● **To do**
Whenever a line in the listing contains "QDEEDEELEEMMEAFMEDMEQELDRLEELYGESLDDDTRERLRRMVENAQRRVQAQYSFDDYDLSEQEEVIAEIFAEVLEDLREVAEEKLAQ", copy that line.

● **Task inputs**

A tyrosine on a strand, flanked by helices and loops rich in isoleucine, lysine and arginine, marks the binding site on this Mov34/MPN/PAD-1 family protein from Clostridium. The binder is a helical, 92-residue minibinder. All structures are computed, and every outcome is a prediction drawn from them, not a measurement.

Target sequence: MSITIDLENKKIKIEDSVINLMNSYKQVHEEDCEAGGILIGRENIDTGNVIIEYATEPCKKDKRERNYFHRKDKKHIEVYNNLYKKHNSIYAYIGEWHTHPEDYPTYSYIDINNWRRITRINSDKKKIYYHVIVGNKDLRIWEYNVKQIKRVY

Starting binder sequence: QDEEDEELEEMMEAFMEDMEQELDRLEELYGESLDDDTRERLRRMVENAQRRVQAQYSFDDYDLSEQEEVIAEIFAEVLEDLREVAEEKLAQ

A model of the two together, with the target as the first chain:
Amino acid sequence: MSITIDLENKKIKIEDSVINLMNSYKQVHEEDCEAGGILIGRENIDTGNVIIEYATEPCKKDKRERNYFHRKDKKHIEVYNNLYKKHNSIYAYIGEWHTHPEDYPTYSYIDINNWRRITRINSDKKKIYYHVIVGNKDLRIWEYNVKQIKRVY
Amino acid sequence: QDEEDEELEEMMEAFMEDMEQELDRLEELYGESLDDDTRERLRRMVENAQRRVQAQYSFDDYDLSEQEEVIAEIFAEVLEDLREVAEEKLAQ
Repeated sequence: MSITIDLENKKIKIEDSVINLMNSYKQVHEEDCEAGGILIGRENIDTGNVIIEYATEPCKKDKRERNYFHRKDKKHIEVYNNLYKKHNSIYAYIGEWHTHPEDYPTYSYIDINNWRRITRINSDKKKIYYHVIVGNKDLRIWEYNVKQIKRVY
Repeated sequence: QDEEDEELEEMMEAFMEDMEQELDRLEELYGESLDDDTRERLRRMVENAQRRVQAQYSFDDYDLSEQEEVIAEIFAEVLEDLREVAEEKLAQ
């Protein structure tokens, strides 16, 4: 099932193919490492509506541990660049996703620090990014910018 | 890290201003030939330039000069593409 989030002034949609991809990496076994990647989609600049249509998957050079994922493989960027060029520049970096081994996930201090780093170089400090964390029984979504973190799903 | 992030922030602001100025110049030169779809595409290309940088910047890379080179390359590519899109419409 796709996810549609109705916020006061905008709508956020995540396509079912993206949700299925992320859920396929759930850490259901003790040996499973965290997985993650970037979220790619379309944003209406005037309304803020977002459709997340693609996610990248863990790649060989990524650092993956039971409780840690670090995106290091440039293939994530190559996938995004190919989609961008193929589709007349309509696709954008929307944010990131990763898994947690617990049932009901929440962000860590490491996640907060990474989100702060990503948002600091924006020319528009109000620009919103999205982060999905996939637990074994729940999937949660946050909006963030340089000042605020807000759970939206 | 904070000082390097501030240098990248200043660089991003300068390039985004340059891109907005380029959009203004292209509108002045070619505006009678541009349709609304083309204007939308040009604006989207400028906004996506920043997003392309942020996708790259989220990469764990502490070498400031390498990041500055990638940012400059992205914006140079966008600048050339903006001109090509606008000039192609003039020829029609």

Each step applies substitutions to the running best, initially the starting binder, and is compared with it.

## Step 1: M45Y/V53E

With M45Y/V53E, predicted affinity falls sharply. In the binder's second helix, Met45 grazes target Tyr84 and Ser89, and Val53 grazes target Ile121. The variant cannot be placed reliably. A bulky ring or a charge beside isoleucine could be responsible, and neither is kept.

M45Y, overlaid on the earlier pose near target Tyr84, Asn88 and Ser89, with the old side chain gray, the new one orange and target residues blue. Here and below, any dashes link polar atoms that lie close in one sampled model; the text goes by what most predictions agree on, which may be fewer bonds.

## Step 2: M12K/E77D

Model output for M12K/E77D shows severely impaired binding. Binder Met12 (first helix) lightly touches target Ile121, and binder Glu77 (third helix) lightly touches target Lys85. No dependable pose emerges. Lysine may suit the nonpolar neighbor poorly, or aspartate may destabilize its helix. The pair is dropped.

● **Answer for the task**
Starting binder sequence: QDEEDEELEEMMEAFMEDMEQELDRLEELYGESLDDDTRERLRRMVENAQRRVQAQYSFDDYDLSEQEEVIAEIFAEVLEDLREVAEEKLAQ
Amino acid sequence: QDEEDEELEEMMEAFMEDMEQELDRLEELYGESLDDDTRERLRRMVENAQRRVQAQYSFDDYDLSEQEEVIAEIFAEVLEDLREVAEEKLAQ
Repeated sequence: QDEEDEELEEMMEAFMEDMEQELDRLEELYGESLDDDTRERLRRMVENAQRRVQAQYSFDDYDLSEQEEVIAEIFAEVLEDLREVAEEKLAQ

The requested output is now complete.